**The task:** Restate word for word each line from the one containing "Result: The set" through the end of the material, and nothing more. Drop every picture.
[[ Provided records, beginning ]]
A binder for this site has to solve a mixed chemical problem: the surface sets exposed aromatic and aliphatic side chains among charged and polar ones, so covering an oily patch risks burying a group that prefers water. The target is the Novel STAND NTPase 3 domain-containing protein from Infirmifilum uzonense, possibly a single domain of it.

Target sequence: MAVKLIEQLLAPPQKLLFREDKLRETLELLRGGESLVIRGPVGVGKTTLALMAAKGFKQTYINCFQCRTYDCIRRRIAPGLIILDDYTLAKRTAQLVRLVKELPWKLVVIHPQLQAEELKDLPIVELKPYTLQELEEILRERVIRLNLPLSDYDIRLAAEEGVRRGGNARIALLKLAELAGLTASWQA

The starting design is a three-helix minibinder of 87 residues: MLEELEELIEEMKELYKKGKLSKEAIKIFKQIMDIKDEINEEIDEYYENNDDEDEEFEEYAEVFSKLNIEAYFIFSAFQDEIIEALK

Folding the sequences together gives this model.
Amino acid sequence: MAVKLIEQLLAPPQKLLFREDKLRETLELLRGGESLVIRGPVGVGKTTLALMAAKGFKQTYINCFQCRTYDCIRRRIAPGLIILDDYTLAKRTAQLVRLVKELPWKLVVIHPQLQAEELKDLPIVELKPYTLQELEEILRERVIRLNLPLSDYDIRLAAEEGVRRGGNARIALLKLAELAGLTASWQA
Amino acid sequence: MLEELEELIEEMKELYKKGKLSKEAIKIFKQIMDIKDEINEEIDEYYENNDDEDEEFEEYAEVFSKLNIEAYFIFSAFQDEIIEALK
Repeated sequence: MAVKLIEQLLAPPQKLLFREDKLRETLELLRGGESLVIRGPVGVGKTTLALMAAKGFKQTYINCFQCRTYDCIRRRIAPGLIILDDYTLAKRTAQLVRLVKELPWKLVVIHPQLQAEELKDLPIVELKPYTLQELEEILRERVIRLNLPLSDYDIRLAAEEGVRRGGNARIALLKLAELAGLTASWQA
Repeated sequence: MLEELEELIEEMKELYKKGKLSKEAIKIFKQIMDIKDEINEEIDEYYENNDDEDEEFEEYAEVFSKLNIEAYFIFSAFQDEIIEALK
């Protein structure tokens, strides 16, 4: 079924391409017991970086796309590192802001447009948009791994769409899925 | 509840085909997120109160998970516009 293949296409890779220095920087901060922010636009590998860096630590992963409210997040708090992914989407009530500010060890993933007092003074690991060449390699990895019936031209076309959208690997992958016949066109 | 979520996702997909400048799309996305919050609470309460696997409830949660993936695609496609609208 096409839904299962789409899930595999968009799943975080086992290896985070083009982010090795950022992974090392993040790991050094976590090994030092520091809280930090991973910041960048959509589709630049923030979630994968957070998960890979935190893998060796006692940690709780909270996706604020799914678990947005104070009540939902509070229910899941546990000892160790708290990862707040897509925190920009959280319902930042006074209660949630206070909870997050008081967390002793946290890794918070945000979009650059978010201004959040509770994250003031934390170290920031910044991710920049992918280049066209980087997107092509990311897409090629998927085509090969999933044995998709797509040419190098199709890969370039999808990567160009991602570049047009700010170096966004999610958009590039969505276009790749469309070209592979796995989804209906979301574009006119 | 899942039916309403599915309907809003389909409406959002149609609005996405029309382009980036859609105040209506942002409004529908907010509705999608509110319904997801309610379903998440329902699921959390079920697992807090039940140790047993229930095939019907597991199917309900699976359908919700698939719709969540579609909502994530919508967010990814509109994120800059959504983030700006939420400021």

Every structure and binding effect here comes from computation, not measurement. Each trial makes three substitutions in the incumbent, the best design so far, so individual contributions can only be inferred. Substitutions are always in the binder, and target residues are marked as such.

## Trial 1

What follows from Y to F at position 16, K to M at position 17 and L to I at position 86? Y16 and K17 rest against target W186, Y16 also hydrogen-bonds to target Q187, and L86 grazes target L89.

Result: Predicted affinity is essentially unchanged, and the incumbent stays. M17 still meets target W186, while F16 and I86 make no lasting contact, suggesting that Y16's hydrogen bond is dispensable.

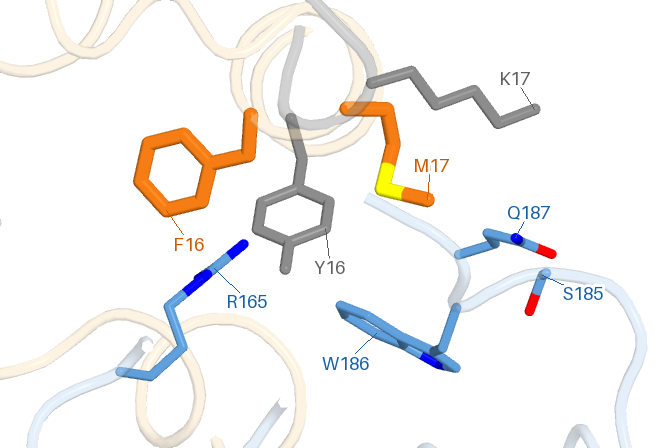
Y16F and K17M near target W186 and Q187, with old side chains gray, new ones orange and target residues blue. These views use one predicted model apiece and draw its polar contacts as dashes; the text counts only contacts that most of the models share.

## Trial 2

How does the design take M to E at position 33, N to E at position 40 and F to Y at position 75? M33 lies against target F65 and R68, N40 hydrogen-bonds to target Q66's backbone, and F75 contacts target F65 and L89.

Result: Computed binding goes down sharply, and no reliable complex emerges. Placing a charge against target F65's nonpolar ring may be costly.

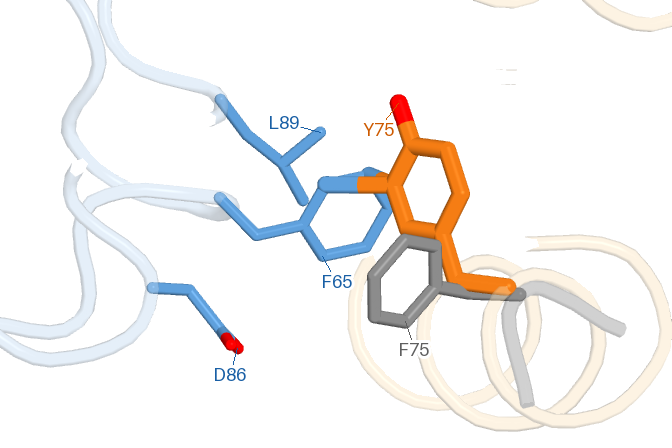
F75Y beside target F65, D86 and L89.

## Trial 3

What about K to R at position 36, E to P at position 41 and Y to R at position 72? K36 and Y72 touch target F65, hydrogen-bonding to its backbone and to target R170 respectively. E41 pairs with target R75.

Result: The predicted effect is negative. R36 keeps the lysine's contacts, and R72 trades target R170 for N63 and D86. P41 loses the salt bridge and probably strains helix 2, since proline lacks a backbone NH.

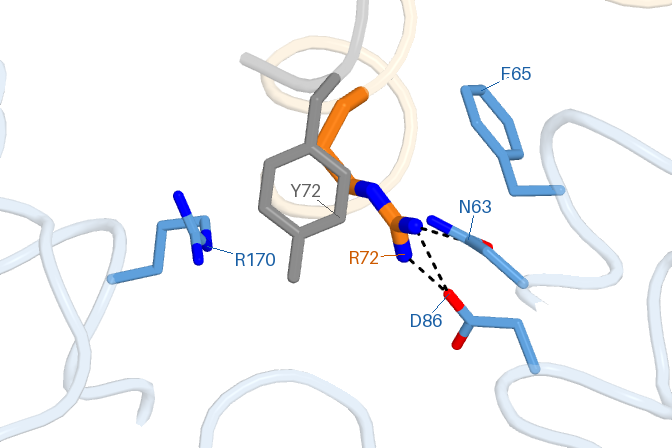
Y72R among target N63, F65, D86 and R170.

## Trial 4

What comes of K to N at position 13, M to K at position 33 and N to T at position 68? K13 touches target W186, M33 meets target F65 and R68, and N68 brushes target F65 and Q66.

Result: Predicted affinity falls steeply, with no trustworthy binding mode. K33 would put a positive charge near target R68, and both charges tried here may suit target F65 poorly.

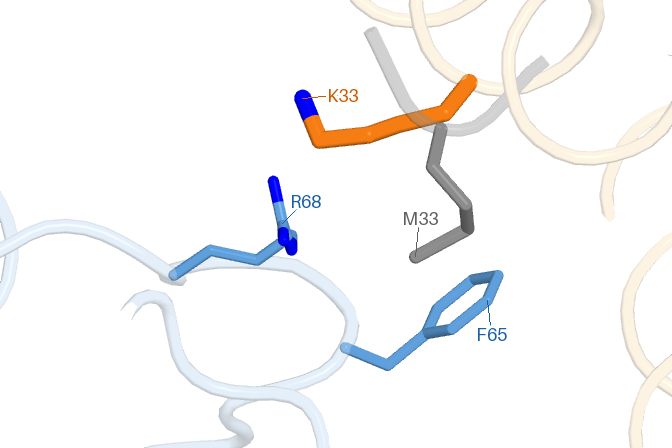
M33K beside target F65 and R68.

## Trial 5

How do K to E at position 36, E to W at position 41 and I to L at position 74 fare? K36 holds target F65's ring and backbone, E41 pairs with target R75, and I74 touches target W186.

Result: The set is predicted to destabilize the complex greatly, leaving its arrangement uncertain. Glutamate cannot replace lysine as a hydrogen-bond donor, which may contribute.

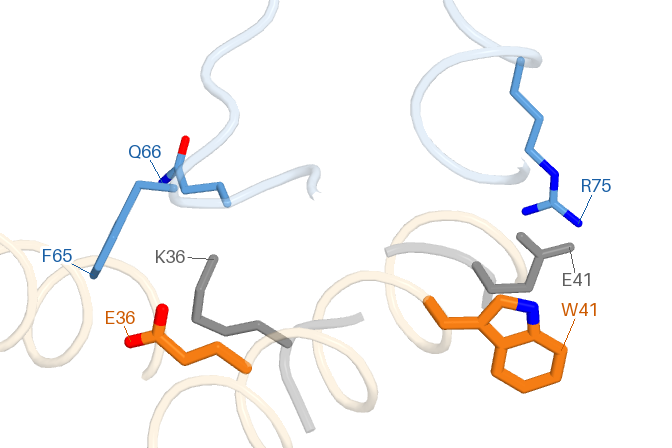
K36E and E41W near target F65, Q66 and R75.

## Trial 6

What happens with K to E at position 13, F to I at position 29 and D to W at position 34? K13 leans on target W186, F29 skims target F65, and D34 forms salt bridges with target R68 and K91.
[[ Provided records, end ]]
**Exercise solution:**
Result: The set is predicted to destabilize the complex greatly, leaving its arrangement uncertain. Glutamate cannot replace lysine as a hydrogen-bond donor, which may contribute.

K36E and E41W near target F65, Q66 and R75.

## Trial 6

What happens with K to E at position 13, F to I at position 29 and D to W at position 34? K13 leans on target W186, F29 skims target F65, and D34 forms salt bridges with target R68 and K91.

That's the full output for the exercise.